Segment Start: Input

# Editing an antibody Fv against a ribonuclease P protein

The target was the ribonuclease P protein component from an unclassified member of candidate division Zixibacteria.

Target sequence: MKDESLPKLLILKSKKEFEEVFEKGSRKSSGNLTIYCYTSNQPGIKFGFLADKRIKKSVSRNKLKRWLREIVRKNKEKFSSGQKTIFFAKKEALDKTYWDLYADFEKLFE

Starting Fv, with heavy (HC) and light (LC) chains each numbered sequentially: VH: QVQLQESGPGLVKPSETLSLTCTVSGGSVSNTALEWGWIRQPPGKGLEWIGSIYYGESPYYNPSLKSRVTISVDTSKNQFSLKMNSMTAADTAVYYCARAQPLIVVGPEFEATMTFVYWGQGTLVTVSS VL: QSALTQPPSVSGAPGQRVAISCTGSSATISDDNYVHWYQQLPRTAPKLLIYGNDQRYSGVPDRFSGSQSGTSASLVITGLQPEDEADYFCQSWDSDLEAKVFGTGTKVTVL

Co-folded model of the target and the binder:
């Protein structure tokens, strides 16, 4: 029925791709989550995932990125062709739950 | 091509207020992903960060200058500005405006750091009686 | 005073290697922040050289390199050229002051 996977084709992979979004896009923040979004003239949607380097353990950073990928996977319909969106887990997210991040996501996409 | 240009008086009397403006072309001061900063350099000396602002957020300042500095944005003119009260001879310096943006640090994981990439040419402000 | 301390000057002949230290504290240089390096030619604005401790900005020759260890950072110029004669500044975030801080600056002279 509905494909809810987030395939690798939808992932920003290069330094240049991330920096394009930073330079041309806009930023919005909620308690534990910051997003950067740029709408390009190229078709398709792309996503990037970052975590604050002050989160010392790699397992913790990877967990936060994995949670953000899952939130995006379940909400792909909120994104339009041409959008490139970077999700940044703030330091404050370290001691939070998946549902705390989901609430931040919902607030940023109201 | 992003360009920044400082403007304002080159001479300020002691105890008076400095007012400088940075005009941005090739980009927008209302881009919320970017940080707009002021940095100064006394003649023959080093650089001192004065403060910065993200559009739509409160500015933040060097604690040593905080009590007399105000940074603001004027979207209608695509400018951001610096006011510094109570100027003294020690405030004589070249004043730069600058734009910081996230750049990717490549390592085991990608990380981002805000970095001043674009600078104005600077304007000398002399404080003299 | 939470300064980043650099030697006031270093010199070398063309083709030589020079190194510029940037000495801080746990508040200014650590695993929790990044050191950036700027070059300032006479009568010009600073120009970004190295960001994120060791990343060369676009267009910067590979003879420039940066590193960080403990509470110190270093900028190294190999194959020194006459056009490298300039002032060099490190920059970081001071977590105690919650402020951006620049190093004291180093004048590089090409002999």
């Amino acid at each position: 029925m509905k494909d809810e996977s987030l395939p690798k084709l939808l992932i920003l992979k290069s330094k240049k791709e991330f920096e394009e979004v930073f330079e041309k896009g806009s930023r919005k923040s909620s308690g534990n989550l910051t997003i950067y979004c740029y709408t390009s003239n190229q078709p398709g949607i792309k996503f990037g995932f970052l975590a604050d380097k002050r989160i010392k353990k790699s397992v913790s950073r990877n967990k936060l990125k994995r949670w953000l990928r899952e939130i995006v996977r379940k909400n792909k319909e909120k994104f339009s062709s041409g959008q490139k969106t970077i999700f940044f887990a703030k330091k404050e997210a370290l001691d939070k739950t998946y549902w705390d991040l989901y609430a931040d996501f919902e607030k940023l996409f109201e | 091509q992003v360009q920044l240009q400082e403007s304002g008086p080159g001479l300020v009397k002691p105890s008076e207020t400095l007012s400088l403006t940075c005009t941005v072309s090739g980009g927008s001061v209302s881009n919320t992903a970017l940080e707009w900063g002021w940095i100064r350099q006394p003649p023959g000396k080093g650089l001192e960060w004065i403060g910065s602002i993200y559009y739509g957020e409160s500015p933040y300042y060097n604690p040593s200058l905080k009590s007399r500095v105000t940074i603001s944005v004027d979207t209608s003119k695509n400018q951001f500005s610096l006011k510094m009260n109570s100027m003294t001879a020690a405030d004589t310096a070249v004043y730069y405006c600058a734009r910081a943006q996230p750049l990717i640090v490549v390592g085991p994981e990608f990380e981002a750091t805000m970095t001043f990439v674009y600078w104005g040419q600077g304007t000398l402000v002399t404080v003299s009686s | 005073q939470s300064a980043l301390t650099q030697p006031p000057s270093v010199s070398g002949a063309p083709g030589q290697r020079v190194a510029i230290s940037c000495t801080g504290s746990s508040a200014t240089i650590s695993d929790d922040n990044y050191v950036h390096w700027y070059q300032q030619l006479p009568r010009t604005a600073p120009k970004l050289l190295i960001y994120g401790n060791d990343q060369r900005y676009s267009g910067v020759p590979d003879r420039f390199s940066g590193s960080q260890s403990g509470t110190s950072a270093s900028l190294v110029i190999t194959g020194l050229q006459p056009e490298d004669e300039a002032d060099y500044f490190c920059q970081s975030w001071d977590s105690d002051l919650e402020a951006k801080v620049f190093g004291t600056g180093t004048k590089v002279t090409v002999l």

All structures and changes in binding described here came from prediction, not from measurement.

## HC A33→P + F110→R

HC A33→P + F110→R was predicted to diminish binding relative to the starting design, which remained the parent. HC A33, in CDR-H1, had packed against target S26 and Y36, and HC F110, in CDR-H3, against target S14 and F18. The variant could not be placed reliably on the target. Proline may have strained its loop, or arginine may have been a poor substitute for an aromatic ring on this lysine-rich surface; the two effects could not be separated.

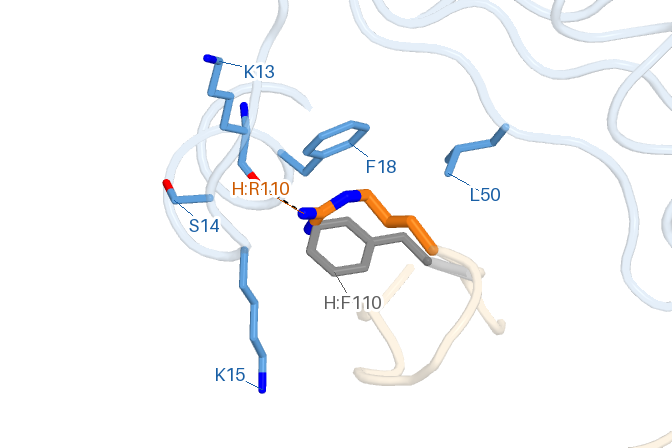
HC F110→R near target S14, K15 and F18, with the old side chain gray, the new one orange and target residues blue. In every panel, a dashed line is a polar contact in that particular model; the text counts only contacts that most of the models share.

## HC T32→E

Segment End: Input

[Work instruction]
Could the entries above be retyped exactly, with the pictures left out?

[Solution to the problem]
# Editing an antibody Fv against a ribonuclease P protein

The target was the ribonuclease P protein component from an unclassified member of candidate division Zixibacteria.

Target sequence: MKDESLPKLLILKSKKEFEEVFEKGSRKSSGNLTIYCYTSNQPGIKFGFLADKRIKKSVSRNKLKRWLREIVRKNKEKFSSGQKTIFFAKKEALDKTYWDLYADFEKLFE

Starting Fv, with heavy (HC) and light (LC) chains each numbered sequentially: VH: QVQLQESGPGLVKPSETLSLTCTVSGGSVSNTALEWGWIRQPPGKGLEWIGSIYYGESPYYNPSLKSRVTISVDTSKNQFSLKMNSMTAADTAVYYCARAQPLIVVGPEFEATMTFVYWGQGTLVTVSS VL: QSALTQPPSVSGAPGQRVAISCTGSSATISDDNYVHWYQQLPRTAPKLLIYGNDQRYSGVPDRFSGSQSGTSASLVITGLQPEDEADYFCQSWDSDLEAKVFGTGTKVTVL

Co-folded model of the target and the binder:
């Protein structure tokens, strides 16, 4: 029925791709989550995932990125062709739950 | 091509207020992903960060200058500005405006750091009686 | 005073290697922040050289390199050229002051 996977084709992979979004896009923040979004003239949607380097353990950073990928996977319909969106887990997210991040996501996409 | 240009008086009397403006072309001061900063350099000396602002957020300042500095944005003119009260001879310096943006640090994981990439040419402000 | 301390000057002949230290504290240089390096030619604005401790900005020759260890950072110029004669500044975030801080600056002279 509905494909809810987030395939690798939808992932920003290069330094240049991330920096394009930073330079041309806009930023919005909620308690534990910051997003950067740029709408390009190229078709398709792309996503990037970052975590604050002050989160010392790699397992913790990877967990936060994995949670953000899952939130995006379940909400792909909120994104339009041409959008490139970077999700940044703030330091404050370290001691939070998946549902705390989901609430931040919902607030940023109201 | 992003360009920044400082403007304002080159001479300020002691105890008076400095007012400088940075005009941005090739980009927008209302881009919320970017940080707009002021940095100064006394003649023959080093650089001192004065403060910065993200559009739509409160500015933040060097604690040593905080009590007399105000940074603001004027979207209608695509400018951001610096006011510094109570100027003294020690405030004589070249004043730069600058734009910081996230750049990717490549390592085991990608990380981002805000970095001043674009600078104005600077304007000398002399404080003299 | 939470300064980043650099030697006031270093010199070398063309083709030589020079190194510029940037000495801080746990508040200014650590695993929790990044050191950036700027070059300032006479009568010009600073120009970004190295960001994120060791990343060369676009267009910067590979003879420039940066590193960080403990509470110190270093900028190294190999194959020194006459056009490298300039002032060099490190920059970081001071977590105690919650402020951006620049190093004291180093004048590089090409002999």
């Amino acid at each position: 029925m509905k494909d809810e996977s987030l395939p690798k084709l939808l992932i920003l992979k290069s330094k240049k791709e991330f920096e394009e979004v930073f330079e041309k896009g806009s930023r919005k923040s909620s308690g534990n989550l910051t997003i950067y979004c740029y709408t390009s003239n190229q078709p398709g949607i792309k996503f990037g995932f970052l975590a604050d380097k002050r989160i010392k353990k790699s397992v913790s950073r990877n967990k936060l990125k994995r949670w953000l990928r899952e939130i995006v996977r379940k909400n792909k319909e909120k994104f339009s062709s041409g959008q490139k969106t970077i999700f940044f887990a703030k330091k404050e997210a370290l001691d939070k739950t998946y549902w705390d991040l989901y609430a931040d996501f919902e607030k940023l996409f109201e | 091509q992003v360009q920044l240009q400082e403007s304002g008086p080159g001479l300020v009397k002691p105890s008076e207020t400095l007012s400088l403006t940075c005009t941005v072309s090739g980009g927008s001061v209302s881009n919320t992903a970017l940080e707009w900063g002021w940095i100064r350099q006394p003649p023959g000396k080093g650089l001192e960060w004065i403060g910065s602002i993200y559009y739509g957020e409160s500015p933040y300042y060097n604690p040593s200058l905080k009590s007399r500095v105000t940074i603001s944005v004027d979207t209608s003119k695509n400018q951001f500005s610096l006011k510094m009260n109570s100027m003294t001879a020690a405030d004589t310096a070249v004043y730069y405006c600058a734009r910081a943006q996230p750049l990717i640090v490549v390592g085991p994981e990608f990380e981002a750091t805000m970095t001043f990439v674009y600078w104005g040419q600077g304007t000398l402000v002399t404080v003299s009686s | 005073q939470s300064a980043l301390t650099q030697p006031p000057s270093v010199s070398g002949a063309p083709g030589q290697r020079v190194a510029i230290s940037c000495t801080g504290s746990s508040a200014t240089i650590s695993d929790d922040n990044y050191v950036h390096w700027y070059q300032q030619l006479p009568r010009t604005a600073p120009k970004l050289l190295i960001y994120g401790n060791d990343q060369r900005y676009s267009g910067v020759p590979d003879r420039f390199s940066g590193s960080q260890s403990g509470t110190s950072a270093s900028l190294v110029i190999t194959g020194l050229q006459p056009e490298d004669e300039a002032d060099y500044f490190c920059q970081s975030w001071d977590s105690d002051l919650e402020a951006k801080v620049f190093g004291t600056g180093t004048k590089v002279t090409v002999l």

All structures and changes in binding described here came from prediction, not from measurement.

## HC A33→P + F110→R

HC A33→P + F110→R was predicted to diminish binding relative to the starting design, which remained the parent. HC A33, in CDR-H1, had packed against target S26 and Y36, and HC F110, in CDR-H3, against target S14 and F18. The variant could not be placed reliably on the target. Proline may have strained its loop, or arginine may have been a poor substitute for an aromatic ring on this lysine-rich surface; the two effects could not be separated.

HC F110→R near target S14, K15 and F18, with the old side chain gray, the new one orange and target residues blue. In every panel, a dashed line is a polar contact in that particular model; the text counts only contacts that most of the models share.

## HC T32→E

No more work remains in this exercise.